The feedback from the audience suggested that the audio of the sewing machine sounded heavy and mechanical and when juxtaposed with the uplifting war-time song and the smell of vanilla from the perfume it created a stirring and effective contrast. When the lights were turned back on, the audience then saw the generically feminine kiss, in red lipstick. It meant there was a focus on the women in war. We discussed how the war, in many respects, gave women a sense of importance as they contributed to help there country, in the same light as the men fighting on the front line.

Rotozaza’s Etiquette is an example of using the aural sense to create a piece that challenges the participants/audience to trust in an unfamiliar voice, and transfer the voice into actions: ‘Etiquette exposes human communication at both its rawest and most delicate and explores the difficulty of turning our thoughts into words we can trust.’ ((Rotozaza (2007) Etiquette/Rotozaza’s Micro/Autoteatro Work, Online: http://www.rotozaza.co.uk/etiquette2.html [accessed 23 February 2013]))  Rotozaza communicates the lack of confidence we have to act on our own thoughts. Etiquette allows for the participants to be directed by what feels like our own inner thoughts. Journalist, Jason Zinoman for The New York Times, also highlights the ‘way around the problem of pesky performers by giving the audience something else to look at: themselves.’ ((Zinoman, Jason (2007) ‘A Two Character Play Starring Both Members of the Audience’, The New York Times, Online: http://theater.nytimes.com/2007/08/08/theater/08frin.html?_r=0&adxnnl=1&pagewanted=print&adxnnlx=1361744832-aav9iGUW/96EAQVDQ40abA [accessed 23 February 2013])) Rotozaza’s work is arguably so thought provoking because the audience is in the performance- they make the performance. Generally, the best way to learn from something is to experience it for oneself.

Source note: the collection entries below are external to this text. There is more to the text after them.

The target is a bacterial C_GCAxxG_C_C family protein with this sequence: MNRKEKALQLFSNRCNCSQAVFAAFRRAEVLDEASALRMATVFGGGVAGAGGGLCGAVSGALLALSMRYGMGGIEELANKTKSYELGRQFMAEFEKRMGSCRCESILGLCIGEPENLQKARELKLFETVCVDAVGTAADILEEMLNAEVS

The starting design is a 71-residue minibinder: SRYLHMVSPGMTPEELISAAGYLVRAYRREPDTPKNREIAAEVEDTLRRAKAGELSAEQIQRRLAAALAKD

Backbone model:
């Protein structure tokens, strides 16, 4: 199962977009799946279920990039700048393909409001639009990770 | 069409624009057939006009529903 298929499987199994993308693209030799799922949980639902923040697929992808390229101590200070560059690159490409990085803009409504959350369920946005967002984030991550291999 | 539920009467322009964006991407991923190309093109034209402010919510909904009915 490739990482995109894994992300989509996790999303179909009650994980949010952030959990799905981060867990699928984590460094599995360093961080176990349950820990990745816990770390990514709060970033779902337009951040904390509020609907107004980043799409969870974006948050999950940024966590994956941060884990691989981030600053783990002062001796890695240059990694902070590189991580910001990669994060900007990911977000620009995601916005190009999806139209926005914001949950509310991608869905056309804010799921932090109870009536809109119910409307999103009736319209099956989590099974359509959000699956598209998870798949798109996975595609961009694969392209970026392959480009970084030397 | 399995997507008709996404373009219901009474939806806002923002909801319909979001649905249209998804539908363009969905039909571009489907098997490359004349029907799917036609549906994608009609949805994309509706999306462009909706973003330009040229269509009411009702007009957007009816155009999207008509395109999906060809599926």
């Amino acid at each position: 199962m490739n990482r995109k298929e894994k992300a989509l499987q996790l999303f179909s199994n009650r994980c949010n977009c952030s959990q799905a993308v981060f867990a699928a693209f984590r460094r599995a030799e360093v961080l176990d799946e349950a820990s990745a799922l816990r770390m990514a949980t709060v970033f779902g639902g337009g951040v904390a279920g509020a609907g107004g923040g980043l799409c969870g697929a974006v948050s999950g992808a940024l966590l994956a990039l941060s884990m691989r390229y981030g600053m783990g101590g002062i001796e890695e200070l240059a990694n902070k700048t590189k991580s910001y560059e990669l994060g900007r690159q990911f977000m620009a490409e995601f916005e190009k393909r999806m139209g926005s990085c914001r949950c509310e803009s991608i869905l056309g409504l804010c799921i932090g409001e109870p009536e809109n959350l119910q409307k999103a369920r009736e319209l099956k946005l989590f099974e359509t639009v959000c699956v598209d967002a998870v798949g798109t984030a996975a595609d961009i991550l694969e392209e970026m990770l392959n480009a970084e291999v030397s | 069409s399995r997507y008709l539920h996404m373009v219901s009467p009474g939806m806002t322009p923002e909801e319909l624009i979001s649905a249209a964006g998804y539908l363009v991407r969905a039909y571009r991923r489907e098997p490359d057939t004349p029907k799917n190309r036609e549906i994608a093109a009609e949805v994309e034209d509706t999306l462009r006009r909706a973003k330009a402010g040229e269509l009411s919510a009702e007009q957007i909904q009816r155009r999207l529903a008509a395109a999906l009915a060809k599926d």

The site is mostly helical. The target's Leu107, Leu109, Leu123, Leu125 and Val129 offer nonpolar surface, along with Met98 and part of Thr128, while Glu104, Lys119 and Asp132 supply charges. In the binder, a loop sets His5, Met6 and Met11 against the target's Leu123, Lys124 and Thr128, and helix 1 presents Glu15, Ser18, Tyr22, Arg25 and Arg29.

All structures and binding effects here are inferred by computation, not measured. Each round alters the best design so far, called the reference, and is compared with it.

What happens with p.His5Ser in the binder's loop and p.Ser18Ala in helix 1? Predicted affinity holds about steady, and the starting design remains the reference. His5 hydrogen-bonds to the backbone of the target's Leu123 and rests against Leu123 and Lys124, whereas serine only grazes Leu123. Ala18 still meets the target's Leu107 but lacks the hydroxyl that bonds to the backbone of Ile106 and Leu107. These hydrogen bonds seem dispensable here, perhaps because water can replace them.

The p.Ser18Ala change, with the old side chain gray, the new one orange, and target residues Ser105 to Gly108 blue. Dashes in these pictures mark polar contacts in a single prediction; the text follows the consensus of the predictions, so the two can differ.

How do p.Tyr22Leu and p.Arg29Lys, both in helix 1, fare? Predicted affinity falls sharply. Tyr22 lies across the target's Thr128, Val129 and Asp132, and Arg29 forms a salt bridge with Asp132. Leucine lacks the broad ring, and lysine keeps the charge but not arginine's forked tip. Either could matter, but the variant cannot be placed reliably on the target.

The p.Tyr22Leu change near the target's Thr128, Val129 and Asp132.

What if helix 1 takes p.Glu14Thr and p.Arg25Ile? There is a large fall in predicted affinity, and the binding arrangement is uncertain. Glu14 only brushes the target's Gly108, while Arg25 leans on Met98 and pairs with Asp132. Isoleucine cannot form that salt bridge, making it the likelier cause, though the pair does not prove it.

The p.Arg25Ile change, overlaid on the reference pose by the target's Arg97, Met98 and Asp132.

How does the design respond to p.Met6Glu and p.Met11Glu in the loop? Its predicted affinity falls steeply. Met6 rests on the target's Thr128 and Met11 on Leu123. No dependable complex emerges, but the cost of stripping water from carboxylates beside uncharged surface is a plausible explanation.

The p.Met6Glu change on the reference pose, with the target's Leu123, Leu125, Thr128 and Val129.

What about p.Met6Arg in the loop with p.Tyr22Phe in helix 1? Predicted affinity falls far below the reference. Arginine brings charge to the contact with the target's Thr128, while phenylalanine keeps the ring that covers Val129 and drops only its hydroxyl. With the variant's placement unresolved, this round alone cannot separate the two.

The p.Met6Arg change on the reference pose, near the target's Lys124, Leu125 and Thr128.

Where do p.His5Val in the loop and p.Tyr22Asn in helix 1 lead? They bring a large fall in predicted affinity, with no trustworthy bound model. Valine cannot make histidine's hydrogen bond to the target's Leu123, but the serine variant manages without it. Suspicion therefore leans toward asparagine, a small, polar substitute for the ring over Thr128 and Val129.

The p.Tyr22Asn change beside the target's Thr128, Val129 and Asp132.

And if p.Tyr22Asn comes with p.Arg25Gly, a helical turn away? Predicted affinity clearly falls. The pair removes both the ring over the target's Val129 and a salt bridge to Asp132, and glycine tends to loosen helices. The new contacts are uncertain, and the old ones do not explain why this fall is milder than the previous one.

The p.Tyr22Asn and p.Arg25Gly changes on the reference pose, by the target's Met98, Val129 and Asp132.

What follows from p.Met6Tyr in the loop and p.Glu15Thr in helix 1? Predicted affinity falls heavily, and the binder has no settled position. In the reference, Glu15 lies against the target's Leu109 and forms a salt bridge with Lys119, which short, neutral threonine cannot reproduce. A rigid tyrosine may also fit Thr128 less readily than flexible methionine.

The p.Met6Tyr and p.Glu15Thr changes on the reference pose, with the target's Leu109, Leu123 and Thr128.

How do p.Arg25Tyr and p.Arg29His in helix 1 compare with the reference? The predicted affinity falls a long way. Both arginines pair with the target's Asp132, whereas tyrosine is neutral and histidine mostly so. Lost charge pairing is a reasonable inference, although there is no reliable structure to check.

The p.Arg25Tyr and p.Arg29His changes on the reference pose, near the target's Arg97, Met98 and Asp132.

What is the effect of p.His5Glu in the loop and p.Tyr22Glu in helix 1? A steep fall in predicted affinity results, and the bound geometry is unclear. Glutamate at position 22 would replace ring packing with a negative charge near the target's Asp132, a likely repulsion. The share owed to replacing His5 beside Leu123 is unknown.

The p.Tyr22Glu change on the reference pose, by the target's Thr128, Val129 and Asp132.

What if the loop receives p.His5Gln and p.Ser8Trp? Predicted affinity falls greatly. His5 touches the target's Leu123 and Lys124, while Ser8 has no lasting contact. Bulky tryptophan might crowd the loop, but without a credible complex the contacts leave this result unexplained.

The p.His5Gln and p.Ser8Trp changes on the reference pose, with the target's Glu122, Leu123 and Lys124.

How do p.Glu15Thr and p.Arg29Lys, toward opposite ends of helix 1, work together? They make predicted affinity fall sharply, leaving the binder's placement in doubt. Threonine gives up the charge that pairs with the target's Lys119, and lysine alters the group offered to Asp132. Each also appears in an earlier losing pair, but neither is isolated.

In our piece we wanted the audience members to sit around the room, with no order or centre focus, as there was nothing to see visually. With the audience all around and between us, we hoped that the experience would surround them, so that they felt within the performance, in the same light as Etiquette. It would be interesting to experiment with the sound recordings playing on headphones and wearing a blindfold. Or, to make it a one-to-one experience, an audience member could just be in the room, in the dark by themself. Rotozaza suggests there is a ‘resulting thrill of disowning responsibility in a performance situation.’ ((Rotozaza (2007) Etiquette/Rotozaza’s Micro/Autoteatro Work, Online: http://www.rotozaza.co.uk/etiquette2.html [accessed 23 February 2013])) Therefore, the use of headphones, for example, would allow the audience to trust the sound and be coerced into whatever or wherever the performance wants to take them.